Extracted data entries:
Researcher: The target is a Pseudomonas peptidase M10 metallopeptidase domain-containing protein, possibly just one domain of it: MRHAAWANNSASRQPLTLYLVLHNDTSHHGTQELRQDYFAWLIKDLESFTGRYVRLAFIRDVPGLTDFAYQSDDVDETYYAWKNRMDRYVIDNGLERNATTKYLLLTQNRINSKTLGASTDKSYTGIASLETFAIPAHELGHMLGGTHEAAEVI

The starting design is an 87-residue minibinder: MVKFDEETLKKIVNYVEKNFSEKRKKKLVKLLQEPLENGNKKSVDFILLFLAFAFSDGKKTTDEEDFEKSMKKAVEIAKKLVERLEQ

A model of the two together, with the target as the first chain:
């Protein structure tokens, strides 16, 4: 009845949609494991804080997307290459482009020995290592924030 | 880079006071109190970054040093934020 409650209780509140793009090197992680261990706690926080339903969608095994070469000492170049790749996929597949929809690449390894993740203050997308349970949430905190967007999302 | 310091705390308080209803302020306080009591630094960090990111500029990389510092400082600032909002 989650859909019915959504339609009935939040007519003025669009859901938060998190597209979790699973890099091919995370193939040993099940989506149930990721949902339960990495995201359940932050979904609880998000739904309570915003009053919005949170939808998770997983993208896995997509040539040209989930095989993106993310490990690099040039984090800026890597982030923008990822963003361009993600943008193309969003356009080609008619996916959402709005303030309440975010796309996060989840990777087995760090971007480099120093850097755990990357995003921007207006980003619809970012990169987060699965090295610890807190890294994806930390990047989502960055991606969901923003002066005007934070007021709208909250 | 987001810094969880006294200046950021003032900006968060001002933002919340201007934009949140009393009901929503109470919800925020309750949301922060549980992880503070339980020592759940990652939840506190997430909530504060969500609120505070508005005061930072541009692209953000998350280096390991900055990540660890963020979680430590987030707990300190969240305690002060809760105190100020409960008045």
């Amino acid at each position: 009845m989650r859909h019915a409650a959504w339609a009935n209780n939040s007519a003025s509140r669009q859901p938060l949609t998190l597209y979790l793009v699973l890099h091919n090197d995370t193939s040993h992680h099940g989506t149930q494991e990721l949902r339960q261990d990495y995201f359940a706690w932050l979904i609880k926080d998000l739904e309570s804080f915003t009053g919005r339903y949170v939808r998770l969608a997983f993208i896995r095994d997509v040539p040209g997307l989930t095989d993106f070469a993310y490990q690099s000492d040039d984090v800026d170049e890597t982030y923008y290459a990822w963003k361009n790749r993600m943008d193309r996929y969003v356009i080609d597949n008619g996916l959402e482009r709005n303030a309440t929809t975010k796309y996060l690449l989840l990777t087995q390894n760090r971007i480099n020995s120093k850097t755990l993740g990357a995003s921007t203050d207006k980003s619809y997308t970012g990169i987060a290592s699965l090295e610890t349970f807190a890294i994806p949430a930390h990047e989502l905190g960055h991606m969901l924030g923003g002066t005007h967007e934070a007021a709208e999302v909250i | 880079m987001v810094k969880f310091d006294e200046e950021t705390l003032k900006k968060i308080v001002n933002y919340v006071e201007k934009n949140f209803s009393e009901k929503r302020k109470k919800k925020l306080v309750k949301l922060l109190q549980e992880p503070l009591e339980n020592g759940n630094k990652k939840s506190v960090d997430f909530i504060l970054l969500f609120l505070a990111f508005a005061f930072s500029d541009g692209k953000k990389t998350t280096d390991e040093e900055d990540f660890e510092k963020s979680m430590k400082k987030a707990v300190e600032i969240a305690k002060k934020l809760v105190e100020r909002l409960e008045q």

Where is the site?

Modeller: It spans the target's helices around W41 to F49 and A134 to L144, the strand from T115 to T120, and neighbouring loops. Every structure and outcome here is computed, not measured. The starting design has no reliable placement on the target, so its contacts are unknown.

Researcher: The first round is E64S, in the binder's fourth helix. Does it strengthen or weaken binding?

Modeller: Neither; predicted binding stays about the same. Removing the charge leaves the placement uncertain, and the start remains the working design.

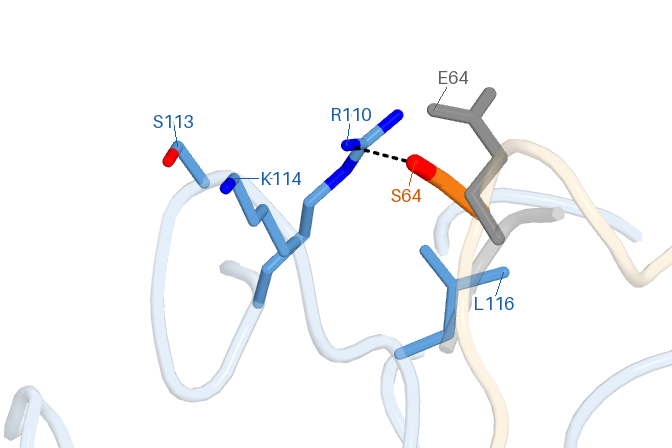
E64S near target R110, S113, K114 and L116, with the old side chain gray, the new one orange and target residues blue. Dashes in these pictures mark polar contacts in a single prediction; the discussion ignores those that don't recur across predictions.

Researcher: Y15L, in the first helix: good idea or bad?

◆ **Task**
Copy out only the lines of the records above from the one with "The starting design is" through the one with "A model of the", exactly as they stand, both included.

◆ **Exercise result**
The starting design is an 87-residue minibinder: MVKFDEETLKKIVNYVEKNFSEKRKKKLVKLLQEPLENGNKKSVDFILLFLAFAFSDGKKTTDEEDFEKSMKKAVEIAKKLVERLEQ

A model of the two together, with the target as the first chain:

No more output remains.